We know that $$f_{X,Y}(x,y)=\frac{1}{2}\left(\mathbf{1}_{[-1,0]^2}(x,y)+\mathbf{1}_{[0,1]^2}(x,y)\right)$$ and we use $1/2$ because when we integrate the above it needs to equal 1. To obtain $f_X(x)$ we integrate over $y$ and analogous for $f_Y(y)$. $$f_X(x)=\int_{\mathbb{R}}f_{X,Y}(x,y)dy=\int_{\mathbb{R}}\frac{1}{2}\left(\mathbf{1}_{[-1,0]^2}(x,y)+\mathbf{1}_{[0,1]^2}(x,y)\right)dy$$ $$=\frac{1}{2}\int_{\mathbb{R}}\mathbf{1}_{[-1,0]^2}(x,y)dy+\frac{1}{2}\int_{\mathbb{R}}\mathbf{1}_{[0,1]^2}(x,y)dy$$ $$=\frac{1}{2}\mathbf{1}_{[-1,0]}\int_{0}^1dy+\frac{1}{2}\mathbf{1}_{[0,1]}\int_{0}^1dy$$ $$=\frac{1}{2}\left(\mathbf{1}_{[-1,0]}+\mathbf{1}_{[0,1]}\right)$$

For $f_Y$ I will obtain the exact same thing. So what remains to be shown is $$\frac{1}{2}\left(\mathbf{1}_{[-1,0]^2}(x,y)+\mathbf{1}_{[0,1]^2}(x,y)\right)\not=\frac{1}{2}\left(\mathbf{1}_{[-1,0]}+\mathbf{1}_{[0,1]}\right)\cdot\frac{1}{2}\left(\mathbf{1}_{[-1,0]}+\mathbf{1}_{[0,1]}\right)$$

I tried this by integrating over $x$ and $y$ but I will be left with an identity saying $1=1$. But I know they are not independent. Where is my error?

1

There are 1 best solutions below

6
On BEST ANSWER

Two things to note about that last equation you wrote. First, observe that the indicator functions on the right should carry variable inputs with them -- i.e. $\mathbf 1_{[-1, 0]}(x)$, etc.

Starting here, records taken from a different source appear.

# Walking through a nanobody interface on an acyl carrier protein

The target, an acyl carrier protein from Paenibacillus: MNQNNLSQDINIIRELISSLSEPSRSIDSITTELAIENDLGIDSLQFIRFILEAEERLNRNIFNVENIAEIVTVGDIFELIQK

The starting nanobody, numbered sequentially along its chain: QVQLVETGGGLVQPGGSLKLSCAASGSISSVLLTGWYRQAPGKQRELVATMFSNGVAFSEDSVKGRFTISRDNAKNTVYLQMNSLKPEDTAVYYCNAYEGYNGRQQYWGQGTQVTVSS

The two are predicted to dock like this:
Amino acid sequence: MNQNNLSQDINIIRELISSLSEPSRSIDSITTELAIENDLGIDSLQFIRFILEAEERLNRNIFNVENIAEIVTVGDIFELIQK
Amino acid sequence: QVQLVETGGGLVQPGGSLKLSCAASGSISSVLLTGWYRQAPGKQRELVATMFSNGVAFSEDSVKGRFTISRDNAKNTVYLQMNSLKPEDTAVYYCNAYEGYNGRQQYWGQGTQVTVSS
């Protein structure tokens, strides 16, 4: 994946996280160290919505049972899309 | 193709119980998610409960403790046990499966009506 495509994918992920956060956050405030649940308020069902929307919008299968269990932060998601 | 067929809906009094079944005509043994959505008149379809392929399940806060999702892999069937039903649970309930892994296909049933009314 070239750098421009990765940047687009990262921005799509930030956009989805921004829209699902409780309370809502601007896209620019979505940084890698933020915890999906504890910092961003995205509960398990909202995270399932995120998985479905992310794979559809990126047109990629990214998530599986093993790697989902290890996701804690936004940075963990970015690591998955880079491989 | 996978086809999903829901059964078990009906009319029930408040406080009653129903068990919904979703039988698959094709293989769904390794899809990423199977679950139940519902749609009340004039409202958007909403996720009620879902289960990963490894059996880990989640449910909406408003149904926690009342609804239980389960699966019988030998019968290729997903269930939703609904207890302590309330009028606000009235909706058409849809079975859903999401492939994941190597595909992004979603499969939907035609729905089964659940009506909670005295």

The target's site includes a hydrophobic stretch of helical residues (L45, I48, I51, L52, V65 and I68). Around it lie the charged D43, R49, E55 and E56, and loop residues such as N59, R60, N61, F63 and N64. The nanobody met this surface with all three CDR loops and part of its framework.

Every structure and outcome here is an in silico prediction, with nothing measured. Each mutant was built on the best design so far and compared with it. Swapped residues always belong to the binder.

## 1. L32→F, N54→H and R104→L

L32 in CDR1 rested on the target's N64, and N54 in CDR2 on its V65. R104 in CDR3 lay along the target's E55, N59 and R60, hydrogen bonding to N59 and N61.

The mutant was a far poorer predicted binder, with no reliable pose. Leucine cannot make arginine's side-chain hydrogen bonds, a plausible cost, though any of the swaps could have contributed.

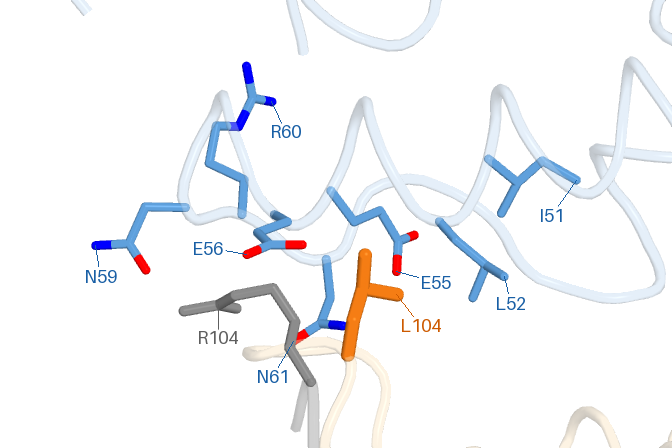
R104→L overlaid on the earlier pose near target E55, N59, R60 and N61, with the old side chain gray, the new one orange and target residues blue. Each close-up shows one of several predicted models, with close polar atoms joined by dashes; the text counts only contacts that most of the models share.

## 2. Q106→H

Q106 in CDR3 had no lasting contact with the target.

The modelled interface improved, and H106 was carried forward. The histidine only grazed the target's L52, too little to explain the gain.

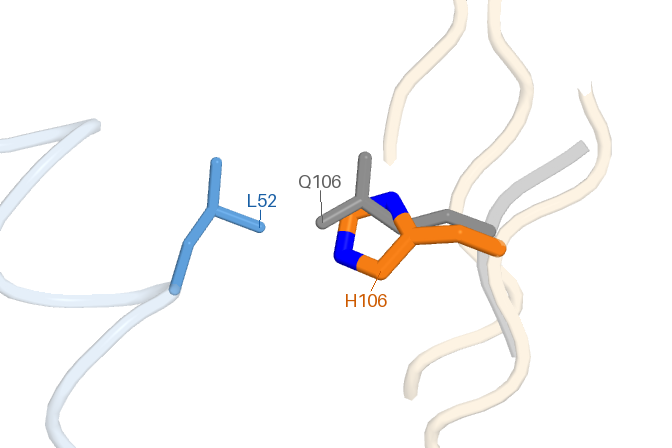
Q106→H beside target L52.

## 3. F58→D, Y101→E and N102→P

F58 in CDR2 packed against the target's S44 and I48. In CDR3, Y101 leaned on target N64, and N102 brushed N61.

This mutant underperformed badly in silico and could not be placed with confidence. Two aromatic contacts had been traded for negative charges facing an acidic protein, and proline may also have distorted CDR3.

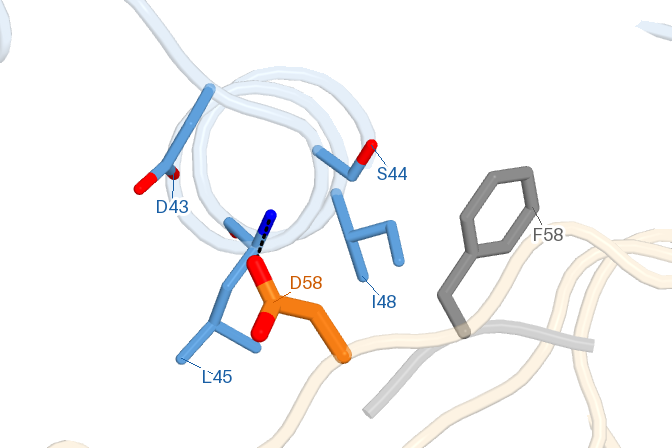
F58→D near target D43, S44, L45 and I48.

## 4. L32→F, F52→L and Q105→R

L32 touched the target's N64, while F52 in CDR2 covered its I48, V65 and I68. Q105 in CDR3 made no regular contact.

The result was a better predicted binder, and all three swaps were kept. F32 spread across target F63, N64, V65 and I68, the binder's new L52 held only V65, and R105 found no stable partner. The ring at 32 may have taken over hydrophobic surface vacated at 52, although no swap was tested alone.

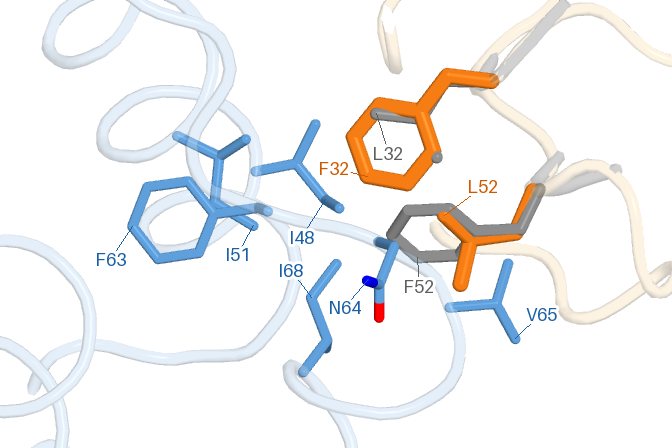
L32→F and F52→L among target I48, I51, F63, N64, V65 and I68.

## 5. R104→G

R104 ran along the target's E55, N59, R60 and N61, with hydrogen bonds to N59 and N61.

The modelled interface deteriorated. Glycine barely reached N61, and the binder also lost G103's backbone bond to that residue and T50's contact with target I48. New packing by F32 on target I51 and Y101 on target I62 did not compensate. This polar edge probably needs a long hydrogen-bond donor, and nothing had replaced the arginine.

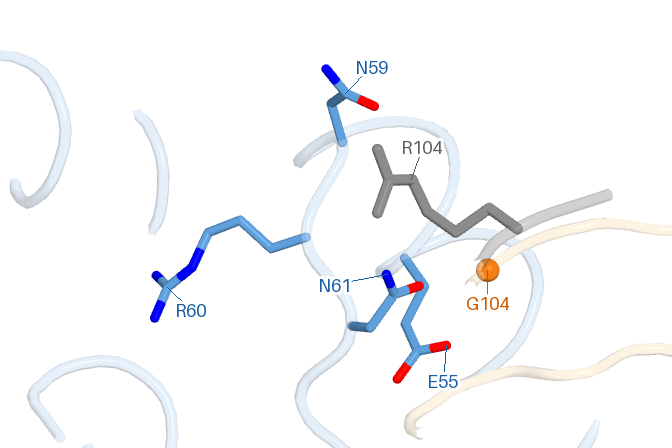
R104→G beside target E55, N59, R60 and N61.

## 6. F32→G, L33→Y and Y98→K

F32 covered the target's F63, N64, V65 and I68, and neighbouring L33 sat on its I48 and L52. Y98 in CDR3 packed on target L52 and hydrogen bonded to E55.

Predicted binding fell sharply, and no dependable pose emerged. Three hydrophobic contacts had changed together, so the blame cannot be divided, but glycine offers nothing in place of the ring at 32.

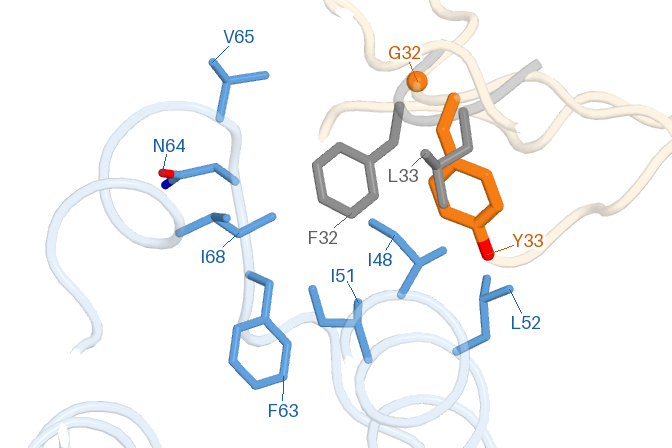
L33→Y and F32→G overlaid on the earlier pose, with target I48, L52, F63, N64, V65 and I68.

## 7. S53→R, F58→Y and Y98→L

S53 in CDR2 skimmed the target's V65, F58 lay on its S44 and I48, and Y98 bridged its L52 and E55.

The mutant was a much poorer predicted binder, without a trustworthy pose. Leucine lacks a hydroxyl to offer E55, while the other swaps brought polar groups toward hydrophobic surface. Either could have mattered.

Also, note that $$\mathbf 1_{[-1, 0]}(x) + \mathbf 1_{[0, 1]}(x) = \mathbf 1_{[-1, 1]}(x).$$ (This isn't actually quite right because the function should evaluate to $2$ at $x = 0$, but that's just a single point and we can safely ignore it.)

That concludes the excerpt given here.